终于,一滴冰凉的水珠滴在了沉玉的脸上,他沉默了多久,他们就这样对视了多久。
秋沉玉觉得受不了了,他沉寂的心已经太久没有像此时这般波动了。他不想去看,不想去想。这到底是为什么,为什么心一直跳个不停。太久了,甚至没和别人说过话。“为什么这个人,一来就说些什么相信我的话,为什么要陪着我,为什么要照顾我,为什么要来扰我心绪,为什么对我好,我们才认识多久啊,他有病,他一定是有病,他疯了,疯子才会这样对我。”
“他醉了是吧,他是醉了。”
沉玉不知道自己脑子里在想些什么弯弯绕绕,也不知道为什么要把手抬起来。这双手好像不受自己控制,不然为什么会揽住云川的脖颈。就连这张嘴也不受自己控制了,不然为什么要吻这个男人?
“我是疯了吗?他才十六七岁?我在干嘛?”
“十六岁好像成年了吧。”
“我被夺舍了,若他日后问起,我就说我被夺舍了。一定是这样。”
沉玉翻身将云川压在身下,轻轻将他脸上的泪吻了个干净,青丝微微垂落,扫过身下人的脸庞。
“你救救我。”沉玉喃喃道。
云川忽然伸手将他的头压了下来,热烈地吻了上去。
“你也救救自己。”
“嗯,嗯,好。”
“你照顾好自己。”
“嗯。”
“你答应我。”
“我答应你。”
缠绵半晌,云川伸手想去解他那身碍眼的大红喜袍,却被沉玉生生按下。
只听沉玉轻喘地说道:“别,我如今还是别人的夫君。”
“你只不过是她的郎中。”
“我还是的,别这样,好吗。

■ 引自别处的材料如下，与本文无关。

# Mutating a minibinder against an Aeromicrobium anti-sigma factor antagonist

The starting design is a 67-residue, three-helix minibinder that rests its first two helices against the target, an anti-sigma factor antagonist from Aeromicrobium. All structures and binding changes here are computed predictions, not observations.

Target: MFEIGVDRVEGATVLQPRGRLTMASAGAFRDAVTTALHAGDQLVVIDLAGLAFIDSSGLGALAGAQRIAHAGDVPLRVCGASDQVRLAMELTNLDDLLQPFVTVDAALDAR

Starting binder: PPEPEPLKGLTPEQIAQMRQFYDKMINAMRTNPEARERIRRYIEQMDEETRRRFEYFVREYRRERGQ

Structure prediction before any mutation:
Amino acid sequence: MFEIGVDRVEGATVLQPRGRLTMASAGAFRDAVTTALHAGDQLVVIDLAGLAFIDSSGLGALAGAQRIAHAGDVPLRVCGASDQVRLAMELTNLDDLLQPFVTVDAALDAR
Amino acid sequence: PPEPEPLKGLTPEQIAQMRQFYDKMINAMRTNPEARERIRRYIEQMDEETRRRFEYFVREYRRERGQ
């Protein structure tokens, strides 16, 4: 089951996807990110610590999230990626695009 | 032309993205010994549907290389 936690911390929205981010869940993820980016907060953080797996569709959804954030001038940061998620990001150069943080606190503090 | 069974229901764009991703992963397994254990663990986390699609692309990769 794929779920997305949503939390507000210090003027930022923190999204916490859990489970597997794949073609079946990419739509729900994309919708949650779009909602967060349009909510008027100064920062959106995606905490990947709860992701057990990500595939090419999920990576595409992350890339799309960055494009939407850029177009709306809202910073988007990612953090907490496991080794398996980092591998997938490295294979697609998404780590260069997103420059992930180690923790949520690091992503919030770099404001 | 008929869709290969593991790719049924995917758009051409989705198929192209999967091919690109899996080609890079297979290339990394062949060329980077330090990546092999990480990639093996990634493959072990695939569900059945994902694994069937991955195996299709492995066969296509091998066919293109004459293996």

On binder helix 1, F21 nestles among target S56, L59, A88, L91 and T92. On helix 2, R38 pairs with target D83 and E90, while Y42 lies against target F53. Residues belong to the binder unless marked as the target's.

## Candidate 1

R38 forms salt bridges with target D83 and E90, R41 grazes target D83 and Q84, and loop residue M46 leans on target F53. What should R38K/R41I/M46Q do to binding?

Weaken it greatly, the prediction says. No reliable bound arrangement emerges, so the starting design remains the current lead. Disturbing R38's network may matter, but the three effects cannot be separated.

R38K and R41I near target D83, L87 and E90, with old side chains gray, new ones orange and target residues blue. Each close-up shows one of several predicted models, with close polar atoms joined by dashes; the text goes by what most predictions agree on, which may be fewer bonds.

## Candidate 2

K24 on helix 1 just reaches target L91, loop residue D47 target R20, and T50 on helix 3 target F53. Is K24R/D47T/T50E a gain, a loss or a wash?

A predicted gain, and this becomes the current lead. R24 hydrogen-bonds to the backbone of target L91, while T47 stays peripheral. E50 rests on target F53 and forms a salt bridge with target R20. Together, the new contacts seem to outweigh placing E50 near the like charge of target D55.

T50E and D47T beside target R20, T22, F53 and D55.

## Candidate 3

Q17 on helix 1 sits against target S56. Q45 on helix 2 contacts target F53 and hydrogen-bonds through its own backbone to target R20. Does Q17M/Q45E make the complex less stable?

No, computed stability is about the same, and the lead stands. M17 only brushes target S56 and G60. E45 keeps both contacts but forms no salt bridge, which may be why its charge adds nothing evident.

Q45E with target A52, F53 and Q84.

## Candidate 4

”
云川松了扯着衣带的手,抱着他躺下,轻轻地盖上了被子。两只手紧紧搂着那柔软地腰腹,用下巴抵在沉玉的颈窝中,喘着酒气说道:“仙君仙君,仙君哥哥。”
“常乐...痒。”
“以后,等这些都过去了,你只能做我一个人的郎中哥哥。”
沉玉用掌心轻轻摸着云川的顶发,温柔笑道:“好。”
过了许久,听见耳边传来熟睡的呼吸声,沉玉轻轻将那双环着自己的手掰开,下了床。站在床边理了理有些乱的衣裳,看着床上的那个男人,心头一动,弯下腰去在他眉心留下了浅浅一吻,柔声说道:“常乐,对不起,我还是得回去。”
待沉玉走后,云川翻坐起来,不停喘着粗气,又用被子把脸紧紧捂住。直到有些气短了,才把被子拿开,又用手把嘴巴捂住,有些无助地盯着房门。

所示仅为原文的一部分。